The automobile is essentially synonymous with modern American life.  Look around and just about every structure you see, office buildings, suburbs and shopping malls were all built automobile transportation in mind. Yes, America is defined by the automobile but did you ever wonder why? Why not trains, trolleys, subway systems or other forms of public transportation? As it turns out, it wasn’t just because consumers preferred them; there were other influences involved.

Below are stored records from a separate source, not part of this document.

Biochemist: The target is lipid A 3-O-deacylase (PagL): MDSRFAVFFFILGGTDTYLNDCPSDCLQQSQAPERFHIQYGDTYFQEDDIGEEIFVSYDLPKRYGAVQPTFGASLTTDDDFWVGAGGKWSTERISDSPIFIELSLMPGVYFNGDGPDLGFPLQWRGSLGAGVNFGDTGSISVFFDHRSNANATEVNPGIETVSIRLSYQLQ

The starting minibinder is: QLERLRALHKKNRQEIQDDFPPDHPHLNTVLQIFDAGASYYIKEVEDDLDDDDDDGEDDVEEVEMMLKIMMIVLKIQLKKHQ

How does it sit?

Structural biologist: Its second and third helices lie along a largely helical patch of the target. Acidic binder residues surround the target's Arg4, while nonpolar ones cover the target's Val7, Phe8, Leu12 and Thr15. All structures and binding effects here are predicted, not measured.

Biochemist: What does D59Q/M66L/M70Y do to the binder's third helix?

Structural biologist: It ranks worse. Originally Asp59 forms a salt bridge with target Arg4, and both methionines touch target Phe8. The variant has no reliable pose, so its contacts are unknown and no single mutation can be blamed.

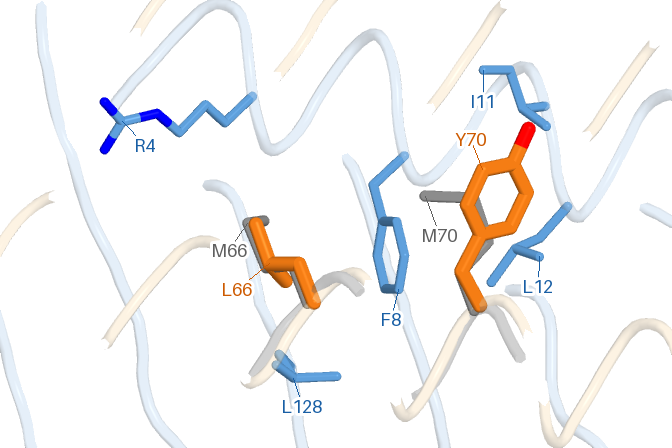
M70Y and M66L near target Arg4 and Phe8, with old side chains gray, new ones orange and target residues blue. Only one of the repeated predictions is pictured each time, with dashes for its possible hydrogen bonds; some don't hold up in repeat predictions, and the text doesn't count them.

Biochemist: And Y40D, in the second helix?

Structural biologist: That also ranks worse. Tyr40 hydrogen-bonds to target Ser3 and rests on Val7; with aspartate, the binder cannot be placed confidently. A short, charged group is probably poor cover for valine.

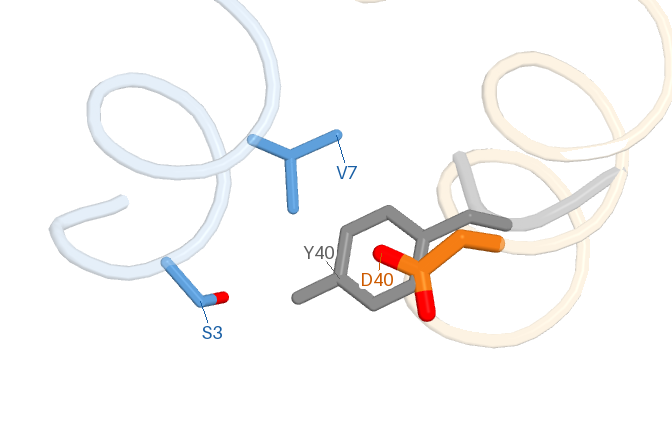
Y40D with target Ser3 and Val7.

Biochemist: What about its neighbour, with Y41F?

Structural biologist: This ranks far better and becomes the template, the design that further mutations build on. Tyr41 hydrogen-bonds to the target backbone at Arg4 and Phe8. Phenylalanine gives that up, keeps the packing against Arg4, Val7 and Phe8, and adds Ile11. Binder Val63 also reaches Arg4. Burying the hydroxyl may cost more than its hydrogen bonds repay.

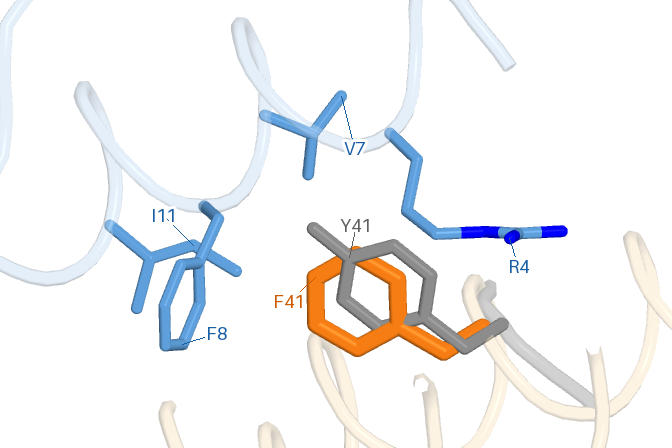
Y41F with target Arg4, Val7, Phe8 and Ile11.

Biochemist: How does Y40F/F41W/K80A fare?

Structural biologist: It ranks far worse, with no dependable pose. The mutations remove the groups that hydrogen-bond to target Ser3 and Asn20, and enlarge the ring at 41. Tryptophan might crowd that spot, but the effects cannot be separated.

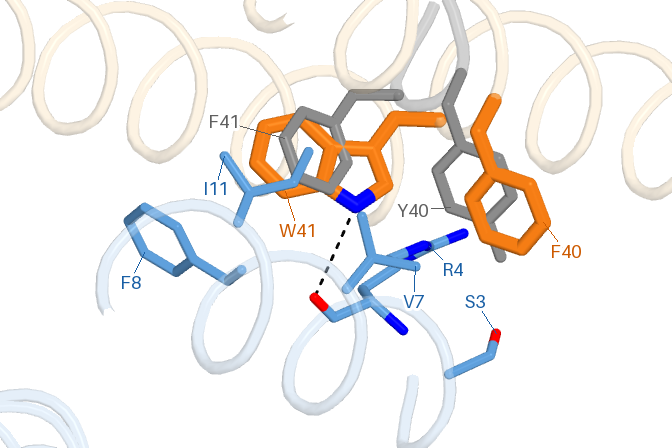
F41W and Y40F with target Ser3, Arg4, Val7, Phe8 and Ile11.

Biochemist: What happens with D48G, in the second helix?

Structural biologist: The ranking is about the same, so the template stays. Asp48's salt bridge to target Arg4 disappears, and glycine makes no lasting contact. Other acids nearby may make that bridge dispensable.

Volkswagen Transporter Edition-1

What travel was like long ago

Long before the automobile was developed, travel was an uncomfortable endeavor. Up until the mid- 19th century, there were very few highways or even decent roads on which to travel. For local travel, most people went by horse-drawn coach and for long distance travel, they used the railroad. By the turn of the century, since it was much faster and more comfortable, the railroad essentially put an end to the coach.

Then came the automobile

Although the automobile was poorly accepted initially, between 1900 and 1915, the number of cars in America jumped from just 8,000 to more than 2 million. The man given the most credit for this is Henry Ford, founder of the Ford Motor Company.  As Patrick Mini of Schaumburg, IL, a local Mini dealer, related to us, Ford was among the first to develop the “assembly line” and by 1927 his company had built over 14 million Model T’s.

Then National City Lines was formed

In order to cement the adoption of the automobile in American life, a group called National City Lines, made up of several companies — including General Motors, Firestone, Standard Oil of California and Phillips Petroleum — formed in the 1920s.  Their mission was to buy up streetcar and other public transit systems around the country making auto travel mandatory. What the group did not only stifled public transportation, it was also illegal. But, by the time the government got involved, the damage was done.

The Interstate Highway Act

Due to the overwhelming popularity of the automobile, President Eisenhower signed the Interstate Highway Act in 1956 and created more than 42,500 miles of highway across the nation.  Soon, the U.S. government would be spending 75 percent of its transportation funding on building roads. The amount going to the funding of public transportation systems – less than one percent.


The dilemma that the United States has today is that we have become a culture that is completely defined by the automobile.  Automobiles permeate all facets of modern life and this is a situation that may be very difficult to change any time soon.  Thankfully many forward thinking policy makers are recognizing the importance of public transportation and are renewing interest in its development and expansion.